Since then, Naaman was extradited to the U.S. and the chemical company was identified as Innospec - which resolved its own FCPA enforcement action in March (see here).
As noted in this DOJ release, last Friday Naaman "pleaded guilty ... to a two-count superseding information filed June 24, 2010, charging him with one count of conspiracy to commit wire fraud, violate the Foreign Corrupt Practices Act (FCPA), and falsify the books and records of a U.S. issuer; and one count of violating the FCPA."
According to the release:
"From 2001 to 2003, acting on behalf of Innospec, Naaman offered and paid 10 percent kickbacks to the then Iraqi government in exchange for five contracts under the OFFP. Naaman negotiated the contracts, including a 10 percent increase in the price to cover the kickback, and routed the funds to Iraqi government accounts in the Middle East. Innospec inflated its prices in contracts approved by the OFFP to cover the cost of the kickbacks. Naaman also admitted that from 2004 to 2008, he paid and promised to pay more than $3 million in bribes, in the form of cash, as well as travel, gifts and entertainment, to officials of the Iraqi Ministry of Oil and the Trade Bank of Iraq to secure sales of tetraethyl lead in Iraq, as well as to secure more favorable exchange rates on the contracts. Naaman provided Innospec with false invoices to support the payments, and those invoices were incorporated into the books and records of Innospec."

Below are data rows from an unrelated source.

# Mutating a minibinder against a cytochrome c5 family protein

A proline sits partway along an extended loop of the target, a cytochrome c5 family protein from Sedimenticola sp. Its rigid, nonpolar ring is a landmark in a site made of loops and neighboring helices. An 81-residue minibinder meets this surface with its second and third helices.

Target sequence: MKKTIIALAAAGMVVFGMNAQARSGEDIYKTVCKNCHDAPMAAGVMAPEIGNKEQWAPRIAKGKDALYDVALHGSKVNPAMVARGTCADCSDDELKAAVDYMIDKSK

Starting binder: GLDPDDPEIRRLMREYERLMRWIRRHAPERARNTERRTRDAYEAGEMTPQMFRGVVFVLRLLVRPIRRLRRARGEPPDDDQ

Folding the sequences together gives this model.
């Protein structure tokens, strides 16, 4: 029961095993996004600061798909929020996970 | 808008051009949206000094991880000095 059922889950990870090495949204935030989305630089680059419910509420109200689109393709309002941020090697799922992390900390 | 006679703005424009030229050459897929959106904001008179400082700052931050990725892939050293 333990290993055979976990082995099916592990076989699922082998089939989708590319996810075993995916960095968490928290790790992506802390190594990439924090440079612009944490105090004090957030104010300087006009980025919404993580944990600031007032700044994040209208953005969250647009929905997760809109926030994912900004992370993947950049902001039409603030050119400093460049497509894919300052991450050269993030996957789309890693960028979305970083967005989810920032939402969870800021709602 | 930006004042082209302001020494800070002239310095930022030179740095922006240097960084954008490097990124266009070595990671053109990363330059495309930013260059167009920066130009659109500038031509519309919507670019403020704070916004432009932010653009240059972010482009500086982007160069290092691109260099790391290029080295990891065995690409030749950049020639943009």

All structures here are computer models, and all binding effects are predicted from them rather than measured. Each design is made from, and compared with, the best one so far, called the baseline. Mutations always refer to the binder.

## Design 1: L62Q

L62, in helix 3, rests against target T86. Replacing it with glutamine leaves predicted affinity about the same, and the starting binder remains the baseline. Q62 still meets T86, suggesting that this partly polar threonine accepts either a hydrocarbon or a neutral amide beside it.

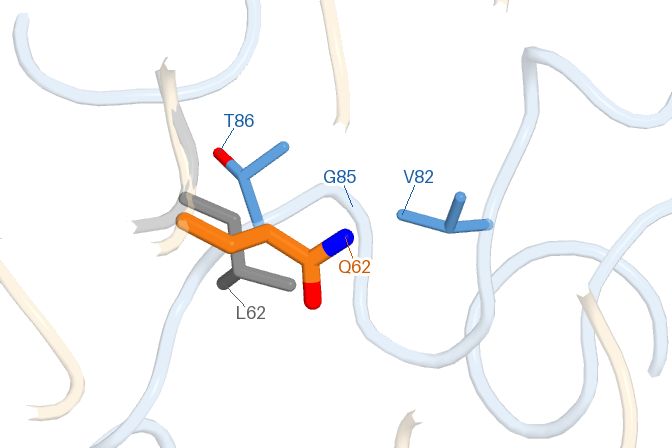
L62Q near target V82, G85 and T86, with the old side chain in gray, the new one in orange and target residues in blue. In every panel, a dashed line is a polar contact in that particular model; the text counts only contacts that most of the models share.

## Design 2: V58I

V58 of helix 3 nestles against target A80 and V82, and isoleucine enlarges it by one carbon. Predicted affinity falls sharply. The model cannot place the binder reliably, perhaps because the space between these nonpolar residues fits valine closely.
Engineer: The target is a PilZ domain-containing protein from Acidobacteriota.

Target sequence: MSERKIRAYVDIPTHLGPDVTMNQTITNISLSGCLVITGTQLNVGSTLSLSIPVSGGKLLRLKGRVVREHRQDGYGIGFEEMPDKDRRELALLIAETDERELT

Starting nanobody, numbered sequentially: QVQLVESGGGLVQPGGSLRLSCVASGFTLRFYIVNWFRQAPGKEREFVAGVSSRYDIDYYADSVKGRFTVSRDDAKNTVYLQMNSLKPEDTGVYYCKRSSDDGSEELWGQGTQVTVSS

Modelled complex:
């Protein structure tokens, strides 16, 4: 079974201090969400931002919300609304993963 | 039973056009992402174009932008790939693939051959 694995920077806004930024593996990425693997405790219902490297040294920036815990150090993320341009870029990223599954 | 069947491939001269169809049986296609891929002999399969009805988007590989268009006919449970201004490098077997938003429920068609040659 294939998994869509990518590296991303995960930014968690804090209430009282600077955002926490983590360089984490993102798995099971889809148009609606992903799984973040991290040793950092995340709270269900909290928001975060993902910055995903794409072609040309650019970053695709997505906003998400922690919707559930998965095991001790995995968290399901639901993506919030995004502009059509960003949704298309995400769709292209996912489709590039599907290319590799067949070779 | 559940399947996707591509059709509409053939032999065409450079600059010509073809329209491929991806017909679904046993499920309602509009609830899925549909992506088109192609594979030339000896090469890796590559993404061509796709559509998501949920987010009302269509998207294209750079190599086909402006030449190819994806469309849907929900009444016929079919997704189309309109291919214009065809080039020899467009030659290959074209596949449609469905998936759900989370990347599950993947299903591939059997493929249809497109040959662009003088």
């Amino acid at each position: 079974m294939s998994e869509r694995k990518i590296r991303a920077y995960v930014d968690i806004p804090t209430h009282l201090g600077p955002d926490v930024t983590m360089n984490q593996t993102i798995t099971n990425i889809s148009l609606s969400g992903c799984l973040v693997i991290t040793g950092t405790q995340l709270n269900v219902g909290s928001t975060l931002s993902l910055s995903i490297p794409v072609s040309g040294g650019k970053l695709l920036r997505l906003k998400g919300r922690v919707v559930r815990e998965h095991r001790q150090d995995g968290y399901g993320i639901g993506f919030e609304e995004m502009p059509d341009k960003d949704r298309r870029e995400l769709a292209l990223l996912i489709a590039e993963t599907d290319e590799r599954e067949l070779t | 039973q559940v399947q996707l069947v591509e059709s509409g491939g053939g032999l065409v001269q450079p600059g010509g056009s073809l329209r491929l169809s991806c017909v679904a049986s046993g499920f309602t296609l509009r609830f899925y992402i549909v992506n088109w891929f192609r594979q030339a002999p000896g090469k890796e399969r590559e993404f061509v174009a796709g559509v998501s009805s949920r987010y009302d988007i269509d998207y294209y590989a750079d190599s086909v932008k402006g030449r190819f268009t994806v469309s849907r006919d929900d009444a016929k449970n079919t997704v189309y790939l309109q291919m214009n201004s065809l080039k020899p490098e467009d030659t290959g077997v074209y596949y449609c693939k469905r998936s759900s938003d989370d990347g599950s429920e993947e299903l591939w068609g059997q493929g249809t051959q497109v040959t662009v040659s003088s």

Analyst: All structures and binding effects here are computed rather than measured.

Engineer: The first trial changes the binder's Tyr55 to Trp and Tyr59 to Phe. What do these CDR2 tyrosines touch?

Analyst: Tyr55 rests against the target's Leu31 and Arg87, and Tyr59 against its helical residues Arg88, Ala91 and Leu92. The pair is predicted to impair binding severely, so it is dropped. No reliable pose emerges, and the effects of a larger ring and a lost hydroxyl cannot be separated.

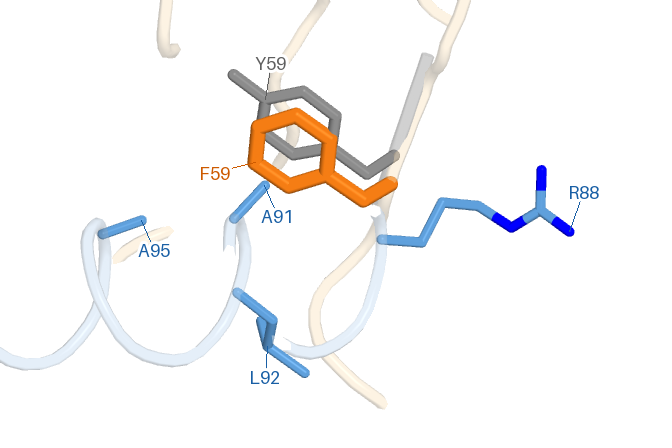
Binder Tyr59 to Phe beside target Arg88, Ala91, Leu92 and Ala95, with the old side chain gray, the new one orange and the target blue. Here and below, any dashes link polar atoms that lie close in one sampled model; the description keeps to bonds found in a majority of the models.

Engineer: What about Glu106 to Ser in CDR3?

For additional coverage of the Naaman plea, see here from Christopher Matthews at Main Justice.
In 1998, the FCPA's antibribery provisions were amended to, among other things, broaden the jurisdictional reach of the statute to prohibit "any person" "while in the territory of the U.S." from making improper payments through "use of the mails or any means or instrumentality of interstate commerce" or from doing "any other act in furtherance" of an improper payment. (see 15 USC 78dd-3(a)). "Any person" is generally defined to include any person other than a U.S. national or any business organization organized under the laws of a foreign nation. (see 15 USC 78dd-3(f)).
In other words ... the FCPA ... it isn't just for Americans.
Ousama Naaman found out the hard way.
Other foreign nationals that have been the focus of FCPA enforcement actions include Jeffrey Tesler and Wojciech Chodan (both U.K. citizens criminally indicted for their roles in the KBR / Halliburton bribery scheme)(see here) and Chrisitan Sapsizian (a French citizen who pleaded guilty to violating the FCPA for his role in a scheme to bribe Costa Rican foreign officials) (see here).